Milliband: quo vadis?
Foley, below, says Brown's first task when he returns from hols should be
to sack Millband.
interesting trying to figure out what Milliband is doing - and, separate
question, what he thinks he is doing?
http://www.guardian.co.uk/commentisfree/2008/aug/25/davidmiliband.foreign
policy
David Miliband has to go
The foreign secretary's contradictory statements suggest he is making it
up as he goes along. Gordon Brown must sack him
All comments (70)
* Conor Foley
*
o Conor Foley
o guardian.co.uk,
o Monday August 25 2008 15:00 BST
David Miliband's claim that Nato last week agreed the "formal process" of
bringing Georgia into membership which was immediately contradicted by
the organisation's own general secretary, Jaap de Hoop Scheffer is the
latest of a series of contradictory signals from Britain's foreign
secretary.
Coming in the same week as Nick Brown, one of Gordon Brown's closest
confidantes, wrote that he did not back Georgia's membership and did not
know anyone who does, it reveals the incoherence of Labour's post-Blair
foreign policy.
When Miliband was first appointed as foreign secretary he initially
signalled a break from the Anglo-American imperialism of his
predecessors. In his first interview he spoke of the need to "see the
world through Indian eyes", a reference to the concerns of the global
south and the growing importance of their emerging economies.
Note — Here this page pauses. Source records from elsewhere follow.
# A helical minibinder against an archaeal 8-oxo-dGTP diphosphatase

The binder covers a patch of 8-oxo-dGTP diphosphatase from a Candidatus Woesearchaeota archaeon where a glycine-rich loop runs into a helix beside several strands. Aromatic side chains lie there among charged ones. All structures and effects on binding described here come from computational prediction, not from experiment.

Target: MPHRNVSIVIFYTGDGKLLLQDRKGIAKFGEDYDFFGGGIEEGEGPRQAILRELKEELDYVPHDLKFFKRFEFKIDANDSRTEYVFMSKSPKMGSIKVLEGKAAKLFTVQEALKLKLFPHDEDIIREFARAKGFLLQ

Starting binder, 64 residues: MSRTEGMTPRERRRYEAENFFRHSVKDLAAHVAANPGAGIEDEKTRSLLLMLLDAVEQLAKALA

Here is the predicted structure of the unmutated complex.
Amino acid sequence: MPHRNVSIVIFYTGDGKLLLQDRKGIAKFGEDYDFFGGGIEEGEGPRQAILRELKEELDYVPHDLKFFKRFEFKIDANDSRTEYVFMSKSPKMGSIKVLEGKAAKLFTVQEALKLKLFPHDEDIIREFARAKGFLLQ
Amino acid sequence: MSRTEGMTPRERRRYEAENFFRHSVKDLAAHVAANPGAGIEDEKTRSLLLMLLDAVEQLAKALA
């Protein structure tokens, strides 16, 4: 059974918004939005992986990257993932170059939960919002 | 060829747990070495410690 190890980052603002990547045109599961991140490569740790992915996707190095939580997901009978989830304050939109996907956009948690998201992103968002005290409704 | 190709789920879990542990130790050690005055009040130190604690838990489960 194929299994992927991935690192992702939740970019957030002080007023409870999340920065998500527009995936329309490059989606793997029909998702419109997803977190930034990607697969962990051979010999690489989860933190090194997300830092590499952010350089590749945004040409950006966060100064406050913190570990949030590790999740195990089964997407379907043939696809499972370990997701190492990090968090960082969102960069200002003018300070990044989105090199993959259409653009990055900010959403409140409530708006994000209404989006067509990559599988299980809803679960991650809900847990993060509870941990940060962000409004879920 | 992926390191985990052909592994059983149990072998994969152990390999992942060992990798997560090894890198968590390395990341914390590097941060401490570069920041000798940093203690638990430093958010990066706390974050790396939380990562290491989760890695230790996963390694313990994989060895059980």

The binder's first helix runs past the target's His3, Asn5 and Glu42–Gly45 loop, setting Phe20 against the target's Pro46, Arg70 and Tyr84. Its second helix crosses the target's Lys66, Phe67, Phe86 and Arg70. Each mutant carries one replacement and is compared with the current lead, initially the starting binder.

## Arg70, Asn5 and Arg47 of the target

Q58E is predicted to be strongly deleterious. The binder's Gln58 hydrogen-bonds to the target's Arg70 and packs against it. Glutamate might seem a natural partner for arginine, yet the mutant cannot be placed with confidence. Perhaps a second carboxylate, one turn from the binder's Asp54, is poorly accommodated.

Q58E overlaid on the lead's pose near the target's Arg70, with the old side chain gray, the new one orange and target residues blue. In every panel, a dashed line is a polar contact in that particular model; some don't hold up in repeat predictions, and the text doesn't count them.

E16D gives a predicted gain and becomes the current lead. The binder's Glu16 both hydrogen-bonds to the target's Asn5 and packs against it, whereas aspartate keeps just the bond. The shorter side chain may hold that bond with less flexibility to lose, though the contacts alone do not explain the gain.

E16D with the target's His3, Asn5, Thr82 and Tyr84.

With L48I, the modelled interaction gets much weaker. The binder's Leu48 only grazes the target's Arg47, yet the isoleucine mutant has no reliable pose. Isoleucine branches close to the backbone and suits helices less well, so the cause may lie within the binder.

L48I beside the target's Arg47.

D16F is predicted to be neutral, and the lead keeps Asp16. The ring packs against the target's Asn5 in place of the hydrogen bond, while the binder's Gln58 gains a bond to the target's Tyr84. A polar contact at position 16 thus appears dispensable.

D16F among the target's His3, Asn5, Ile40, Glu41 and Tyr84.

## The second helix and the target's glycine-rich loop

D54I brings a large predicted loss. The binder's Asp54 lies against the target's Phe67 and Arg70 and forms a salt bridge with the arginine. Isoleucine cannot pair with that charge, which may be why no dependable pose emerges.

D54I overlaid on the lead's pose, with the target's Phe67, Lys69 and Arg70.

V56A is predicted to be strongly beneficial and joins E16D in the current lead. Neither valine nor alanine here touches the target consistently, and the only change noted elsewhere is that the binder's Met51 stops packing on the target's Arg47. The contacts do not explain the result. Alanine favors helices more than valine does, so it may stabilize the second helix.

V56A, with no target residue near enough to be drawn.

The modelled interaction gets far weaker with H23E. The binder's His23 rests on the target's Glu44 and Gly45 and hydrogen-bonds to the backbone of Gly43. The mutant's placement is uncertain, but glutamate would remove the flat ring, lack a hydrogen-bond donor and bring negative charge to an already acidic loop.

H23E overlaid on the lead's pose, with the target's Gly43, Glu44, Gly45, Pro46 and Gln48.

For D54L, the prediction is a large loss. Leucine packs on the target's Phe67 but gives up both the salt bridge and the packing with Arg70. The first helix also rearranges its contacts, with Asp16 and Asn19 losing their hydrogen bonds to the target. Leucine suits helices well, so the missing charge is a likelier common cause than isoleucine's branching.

Since Goldman Sachs first grouped the nations of Brazil, Russia, India
and China together based on two shared characteristics large
populations and rapid economic growth the so-called Bric nations have
been moving towards a real political alliance. A summit, hosted by
Russia, this May led to the first political declaration by the Bric bloc
which was strongly at variance with current US foreign policy.
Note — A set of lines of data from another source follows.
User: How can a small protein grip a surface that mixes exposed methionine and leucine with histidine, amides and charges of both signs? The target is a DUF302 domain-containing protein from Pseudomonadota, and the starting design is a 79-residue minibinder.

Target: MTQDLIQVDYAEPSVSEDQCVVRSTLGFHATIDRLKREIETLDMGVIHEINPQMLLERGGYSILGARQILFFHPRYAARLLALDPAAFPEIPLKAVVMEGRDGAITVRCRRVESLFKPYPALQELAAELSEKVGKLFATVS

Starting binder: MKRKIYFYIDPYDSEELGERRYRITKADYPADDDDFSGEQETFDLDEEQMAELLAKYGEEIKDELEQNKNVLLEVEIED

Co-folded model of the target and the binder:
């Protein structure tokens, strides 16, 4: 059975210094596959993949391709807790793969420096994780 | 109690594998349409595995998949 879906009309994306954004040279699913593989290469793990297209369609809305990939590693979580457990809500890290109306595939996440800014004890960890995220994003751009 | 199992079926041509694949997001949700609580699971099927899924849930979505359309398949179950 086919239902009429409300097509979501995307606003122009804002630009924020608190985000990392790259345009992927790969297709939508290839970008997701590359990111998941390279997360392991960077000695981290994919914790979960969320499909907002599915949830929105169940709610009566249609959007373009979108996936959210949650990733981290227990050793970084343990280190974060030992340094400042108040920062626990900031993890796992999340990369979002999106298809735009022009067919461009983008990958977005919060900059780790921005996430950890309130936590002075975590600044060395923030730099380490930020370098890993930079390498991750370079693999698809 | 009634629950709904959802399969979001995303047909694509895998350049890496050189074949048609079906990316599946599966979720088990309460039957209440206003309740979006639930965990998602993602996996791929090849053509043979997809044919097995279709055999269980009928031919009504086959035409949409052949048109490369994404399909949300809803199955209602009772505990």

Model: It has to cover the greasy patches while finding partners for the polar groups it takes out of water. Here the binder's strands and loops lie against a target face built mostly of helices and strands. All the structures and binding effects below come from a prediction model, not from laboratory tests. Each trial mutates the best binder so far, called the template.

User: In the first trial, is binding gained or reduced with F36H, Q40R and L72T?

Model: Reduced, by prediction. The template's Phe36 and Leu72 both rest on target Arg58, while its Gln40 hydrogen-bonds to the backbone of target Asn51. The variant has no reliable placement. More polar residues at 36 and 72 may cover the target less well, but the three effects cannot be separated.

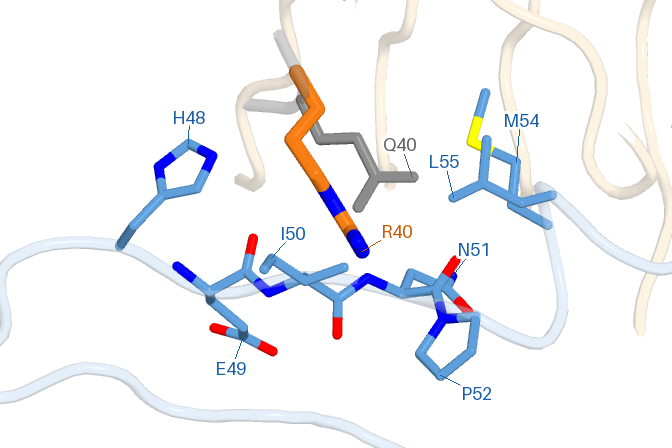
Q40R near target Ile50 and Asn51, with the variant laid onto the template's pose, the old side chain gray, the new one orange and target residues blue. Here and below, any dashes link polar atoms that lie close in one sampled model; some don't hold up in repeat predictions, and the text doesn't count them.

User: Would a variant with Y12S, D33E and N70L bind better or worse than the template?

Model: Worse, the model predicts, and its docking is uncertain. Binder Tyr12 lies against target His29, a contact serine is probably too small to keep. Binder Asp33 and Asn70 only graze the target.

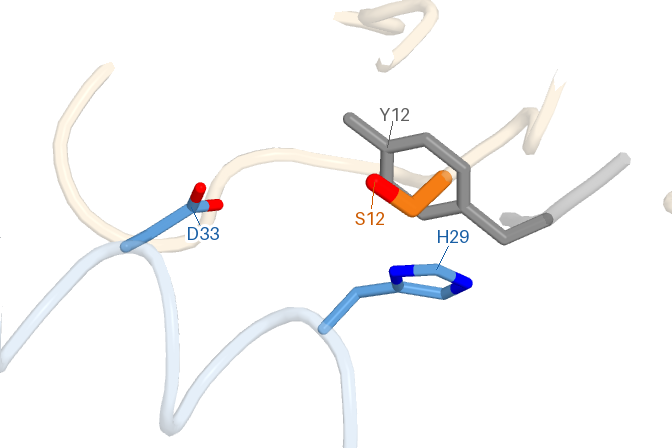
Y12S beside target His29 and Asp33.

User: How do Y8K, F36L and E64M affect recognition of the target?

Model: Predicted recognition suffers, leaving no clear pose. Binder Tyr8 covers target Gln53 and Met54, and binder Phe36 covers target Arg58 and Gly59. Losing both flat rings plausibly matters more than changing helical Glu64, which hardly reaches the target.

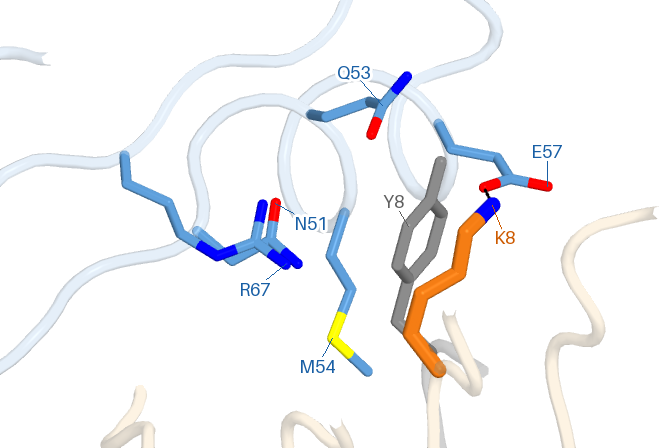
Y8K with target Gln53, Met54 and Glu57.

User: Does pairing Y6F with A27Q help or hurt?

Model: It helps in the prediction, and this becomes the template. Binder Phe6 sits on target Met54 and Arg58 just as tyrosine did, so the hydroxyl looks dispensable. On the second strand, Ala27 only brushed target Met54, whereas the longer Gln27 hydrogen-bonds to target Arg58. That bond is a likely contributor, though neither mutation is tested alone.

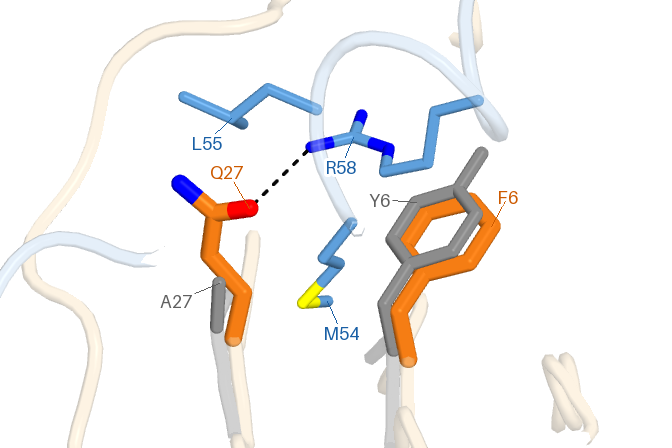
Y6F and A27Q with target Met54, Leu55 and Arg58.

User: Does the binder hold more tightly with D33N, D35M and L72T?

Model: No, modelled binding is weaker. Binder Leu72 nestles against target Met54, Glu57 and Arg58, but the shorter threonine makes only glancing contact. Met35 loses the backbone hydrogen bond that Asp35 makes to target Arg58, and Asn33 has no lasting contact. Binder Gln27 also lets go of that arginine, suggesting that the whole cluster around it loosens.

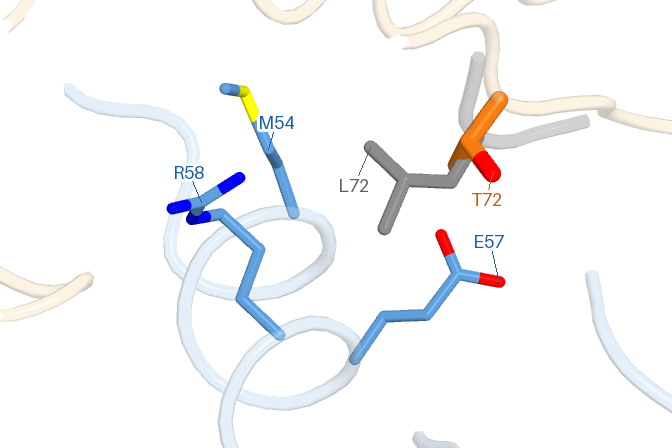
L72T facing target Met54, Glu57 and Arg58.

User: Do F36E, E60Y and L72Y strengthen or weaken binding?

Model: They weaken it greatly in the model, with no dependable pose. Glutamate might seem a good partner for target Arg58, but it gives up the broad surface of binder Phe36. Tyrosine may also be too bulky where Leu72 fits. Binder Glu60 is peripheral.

Both Brazil and India share Russia and China's hostility to international
military intervention and have tended to vote against resolutions
authorising such actions on the UN security council. But as democracies,
with left-of-centre governments, they should be Labour's natural allies,
particularly if Britain would take more of a lead in addressing their
concerns about world trade and global governance.
Yet in Miliband's first major speech on foreign policy, this February, he
went even further than Blair in endorsing the interventionist doctrine
saying that "something strange happened" in the 1990s when "the
neoconservative movement seemed more certain about spreading democracy
around the world" than the left. He followed up this completely
historically inaccurate assertion by saying that the failures in Iraq had
all been down to postwar planning and that future "interventions in other
countries must be more subtle, better planned, and if possible undertaken
with the agreement of multilateral institutions". It is difficult to
think of a worse signal to have sent to the rest of the world.
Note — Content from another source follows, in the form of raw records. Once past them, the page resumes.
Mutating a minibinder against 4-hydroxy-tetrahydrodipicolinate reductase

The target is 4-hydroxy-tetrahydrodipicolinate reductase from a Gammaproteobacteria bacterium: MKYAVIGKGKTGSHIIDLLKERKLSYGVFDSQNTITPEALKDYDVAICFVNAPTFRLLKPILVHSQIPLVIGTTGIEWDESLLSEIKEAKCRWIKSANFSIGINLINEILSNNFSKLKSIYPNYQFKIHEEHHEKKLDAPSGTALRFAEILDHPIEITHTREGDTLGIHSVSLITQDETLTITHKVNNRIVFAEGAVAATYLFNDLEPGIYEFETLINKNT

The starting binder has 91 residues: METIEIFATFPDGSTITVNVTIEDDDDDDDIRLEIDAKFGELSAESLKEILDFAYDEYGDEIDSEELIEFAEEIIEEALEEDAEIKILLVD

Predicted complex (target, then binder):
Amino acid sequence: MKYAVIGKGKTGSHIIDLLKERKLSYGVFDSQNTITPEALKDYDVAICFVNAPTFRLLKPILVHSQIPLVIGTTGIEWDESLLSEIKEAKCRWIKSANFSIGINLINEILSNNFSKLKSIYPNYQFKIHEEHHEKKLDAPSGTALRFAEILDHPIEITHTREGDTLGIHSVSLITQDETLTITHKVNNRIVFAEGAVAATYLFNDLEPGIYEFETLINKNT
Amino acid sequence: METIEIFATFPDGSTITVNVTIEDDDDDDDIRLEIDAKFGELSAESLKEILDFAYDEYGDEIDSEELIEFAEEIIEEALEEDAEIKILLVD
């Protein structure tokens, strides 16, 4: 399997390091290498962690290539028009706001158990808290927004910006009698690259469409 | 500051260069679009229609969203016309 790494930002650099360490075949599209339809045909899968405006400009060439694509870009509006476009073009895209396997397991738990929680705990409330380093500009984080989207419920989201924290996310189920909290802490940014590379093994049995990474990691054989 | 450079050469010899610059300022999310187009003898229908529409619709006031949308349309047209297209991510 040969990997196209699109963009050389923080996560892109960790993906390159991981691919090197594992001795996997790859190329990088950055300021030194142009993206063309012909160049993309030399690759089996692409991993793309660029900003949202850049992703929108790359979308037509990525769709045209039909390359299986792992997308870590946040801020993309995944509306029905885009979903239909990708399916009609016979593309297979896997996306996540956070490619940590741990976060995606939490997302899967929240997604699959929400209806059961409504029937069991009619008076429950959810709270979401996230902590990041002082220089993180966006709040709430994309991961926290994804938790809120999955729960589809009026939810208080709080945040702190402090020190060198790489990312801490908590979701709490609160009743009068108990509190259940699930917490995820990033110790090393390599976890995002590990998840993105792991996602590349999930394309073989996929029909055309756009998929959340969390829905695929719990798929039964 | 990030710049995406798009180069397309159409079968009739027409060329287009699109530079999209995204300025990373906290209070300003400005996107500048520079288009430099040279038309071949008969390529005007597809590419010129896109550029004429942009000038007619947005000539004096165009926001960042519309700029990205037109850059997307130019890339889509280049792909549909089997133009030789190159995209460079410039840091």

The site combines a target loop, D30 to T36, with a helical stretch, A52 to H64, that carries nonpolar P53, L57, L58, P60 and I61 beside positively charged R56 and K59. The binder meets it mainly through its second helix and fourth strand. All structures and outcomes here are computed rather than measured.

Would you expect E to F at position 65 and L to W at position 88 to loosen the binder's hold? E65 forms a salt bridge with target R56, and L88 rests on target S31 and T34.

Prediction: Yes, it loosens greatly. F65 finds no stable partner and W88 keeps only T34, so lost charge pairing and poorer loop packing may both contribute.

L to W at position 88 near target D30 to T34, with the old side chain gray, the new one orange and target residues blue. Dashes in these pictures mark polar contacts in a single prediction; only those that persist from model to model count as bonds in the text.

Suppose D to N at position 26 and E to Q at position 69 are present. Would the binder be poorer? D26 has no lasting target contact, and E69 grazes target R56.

In the wake of the devastating cyclone that hit Burma in May Miliband
hinted that he was considering using the British military to deliver aid
by force a quite extraordinary statement given Britain's current
military capacity and commitments and Burma's proximity to China.
Foreign ministers have a difficult job because their statements need to
be weighed for both their domestic and international political impact.
They also need to construct a consistent narrative so that, for example,
they are not lecturing other countries about human rights while being
complicit in the torture of prisoners themselves.
This has been at the heart of the dilemma facing successive British
foreign secretaries since George Bush began his "war on terror" and, to
be fair to Miliband, he inherited a set of problems over which he had no
control. Neither can foreign ministers pursue policies in isolation from
their prime minister and Robin Cook's defiance of Blair over the
international criminal court's statute was probably the last
demonstration of such independence.
Unfortunately, since Miliband all but announced his candidature for the
Labour leadership last month, every single instance of perceived
differences between him and Brown is coming under the political
microscope.
His initial response to Russia's invasion of Georgia was actually very
well-measured. He correctly condemned it as an aggressive violation of
international law and Georgian sovereignty. "China and the Non-Aligned
Movement will be surprised by this new position," he caustically noted.
He also stated that Georgia's application for Nato membership should
remain on track, but he warned against calls for Russia's isolation
saying that "Our response should be to welcome them into systems such as
the World Trade Organisation."
In perhaps the most significant passage he argued: "I do not support
Russia's expulsion from the G8: that would encourage Russian sense of
victimhood, fuel Russian revanchism, and allow the Russians to position
themselves as the champion of reform for those currently outside the
G8." Well quite, but splitting Nato hardly sends out the best signals
either.
Opinion polls show that people do not know what Miliband stands for and
this is because he is simultaneously arguing contradictory positions. I
would probably have supported him if he had stood for the leadership of
the Labour party against Brown last year. A proper election would have
helped both candidates to clarify their respective political positions.
Now the problem is that we simply do not know when Miliband says
something if he is speaking on Brown's behalf, positioning himself
against him, or just making it up as he goes along. That is a rather
worrying drawback in a foreign secretary in our nuclear age.
Most people who know Miliband say that he is an extremely talented,
clever and affable person, so it grieves me to say it, but when Brown
returns from his holiday, his first task should be to be sack him.